* **Prompt**:
Records follow. Select each line holding "sequence".

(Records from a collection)
'''

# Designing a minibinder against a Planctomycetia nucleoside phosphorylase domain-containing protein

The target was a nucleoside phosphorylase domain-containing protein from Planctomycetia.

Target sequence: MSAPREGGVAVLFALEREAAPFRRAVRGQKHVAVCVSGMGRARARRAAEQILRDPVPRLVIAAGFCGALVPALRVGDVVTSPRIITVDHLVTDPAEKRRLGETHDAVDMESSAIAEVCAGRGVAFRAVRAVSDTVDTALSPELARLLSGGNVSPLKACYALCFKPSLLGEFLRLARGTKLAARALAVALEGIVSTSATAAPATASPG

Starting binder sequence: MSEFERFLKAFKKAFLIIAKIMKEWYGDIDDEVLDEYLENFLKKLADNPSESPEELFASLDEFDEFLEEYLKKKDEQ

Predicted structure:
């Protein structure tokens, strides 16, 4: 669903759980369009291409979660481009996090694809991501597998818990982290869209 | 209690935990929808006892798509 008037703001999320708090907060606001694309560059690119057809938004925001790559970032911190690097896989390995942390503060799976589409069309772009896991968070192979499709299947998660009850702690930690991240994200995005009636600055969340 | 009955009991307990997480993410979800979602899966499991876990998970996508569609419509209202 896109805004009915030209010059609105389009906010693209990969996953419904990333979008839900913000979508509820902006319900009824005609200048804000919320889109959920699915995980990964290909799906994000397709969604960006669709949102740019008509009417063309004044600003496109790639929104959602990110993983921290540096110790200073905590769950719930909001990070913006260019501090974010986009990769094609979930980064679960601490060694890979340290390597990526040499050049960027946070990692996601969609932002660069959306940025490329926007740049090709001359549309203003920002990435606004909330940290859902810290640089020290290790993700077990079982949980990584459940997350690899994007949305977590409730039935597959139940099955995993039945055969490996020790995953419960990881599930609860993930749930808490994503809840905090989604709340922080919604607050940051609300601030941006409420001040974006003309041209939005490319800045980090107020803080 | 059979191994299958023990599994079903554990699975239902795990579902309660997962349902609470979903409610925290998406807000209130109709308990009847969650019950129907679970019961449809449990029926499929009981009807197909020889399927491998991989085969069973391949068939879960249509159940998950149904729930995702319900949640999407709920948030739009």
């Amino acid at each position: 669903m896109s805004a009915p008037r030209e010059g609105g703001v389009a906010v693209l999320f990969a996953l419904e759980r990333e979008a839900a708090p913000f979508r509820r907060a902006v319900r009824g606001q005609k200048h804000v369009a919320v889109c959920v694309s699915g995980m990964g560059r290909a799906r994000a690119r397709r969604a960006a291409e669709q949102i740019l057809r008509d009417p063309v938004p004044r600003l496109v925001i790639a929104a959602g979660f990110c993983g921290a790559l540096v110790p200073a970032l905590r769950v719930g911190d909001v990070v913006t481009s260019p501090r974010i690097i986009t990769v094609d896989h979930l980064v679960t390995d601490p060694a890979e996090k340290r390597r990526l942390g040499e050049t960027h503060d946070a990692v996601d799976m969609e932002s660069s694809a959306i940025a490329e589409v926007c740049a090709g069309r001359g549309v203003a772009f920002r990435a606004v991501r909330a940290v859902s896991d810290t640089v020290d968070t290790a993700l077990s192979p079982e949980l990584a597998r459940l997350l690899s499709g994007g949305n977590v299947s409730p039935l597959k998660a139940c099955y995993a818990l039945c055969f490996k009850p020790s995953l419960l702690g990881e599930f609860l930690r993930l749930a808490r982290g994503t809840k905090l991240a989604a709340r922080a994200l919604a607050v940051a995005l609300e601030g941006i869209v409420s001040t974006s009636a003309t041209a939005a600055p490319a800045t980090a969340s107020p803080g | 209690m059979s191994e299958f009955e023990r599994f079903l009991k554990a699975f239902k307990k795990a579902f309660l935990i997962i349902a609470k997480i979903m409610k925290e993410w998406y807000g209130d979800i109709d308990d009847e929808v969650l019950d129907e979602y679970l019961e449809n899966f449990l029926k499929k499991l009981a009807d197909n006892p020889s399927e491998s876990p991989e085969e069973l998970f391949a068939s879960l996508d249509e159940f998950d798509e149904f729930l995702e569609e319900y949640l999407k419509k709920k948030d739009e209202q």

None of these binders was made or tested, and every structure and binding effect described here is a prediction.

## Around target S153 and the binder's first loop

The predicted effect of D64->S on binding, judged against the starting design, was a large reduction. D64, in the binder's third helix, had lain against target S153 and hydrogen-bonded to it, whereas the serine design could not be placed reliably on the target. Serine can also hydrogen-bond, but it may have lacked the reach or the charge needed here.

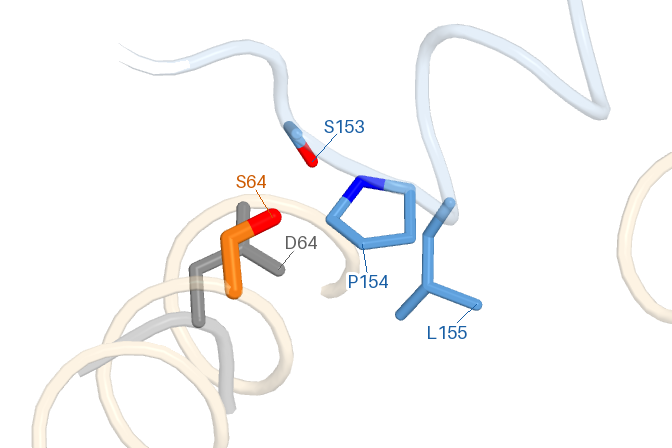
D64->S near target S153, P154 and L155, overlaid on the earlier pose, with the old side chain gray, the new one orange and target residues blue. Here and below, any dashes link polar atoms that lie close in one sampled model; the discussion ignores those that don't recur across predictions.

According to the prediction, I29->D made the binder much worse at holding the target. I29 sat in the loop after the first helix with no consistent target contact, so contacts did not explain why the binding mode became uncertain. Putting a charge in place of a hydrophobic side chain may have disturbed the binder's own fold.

'''

* **Result for this exercise**:
Target sequence: MSAPREGGVAVLFALEREAAPFRRAVRGQKHVAVCVSGMGRARARRAAEQILRDPVPRLVIAAGFCGALVPALRVGDVVTSPRIITVDHLVTDPAEKRRLGETHDAVDMESSAIAEVCAGRGVAFRAVRAVSDTVDTALSPELARLLSGGNVSPLKACYALCFKPSLLGEFLRLARGTKLAARALAVALEGIVSTSATAAPATASPG
Starting binder sequence: MSEFERFLKAFKKAFLIIAKIMKEWYGDIDDEVLDEYLENFLKKLADNPSESPEELFASLDEFDEFLEEYLKKKDEQ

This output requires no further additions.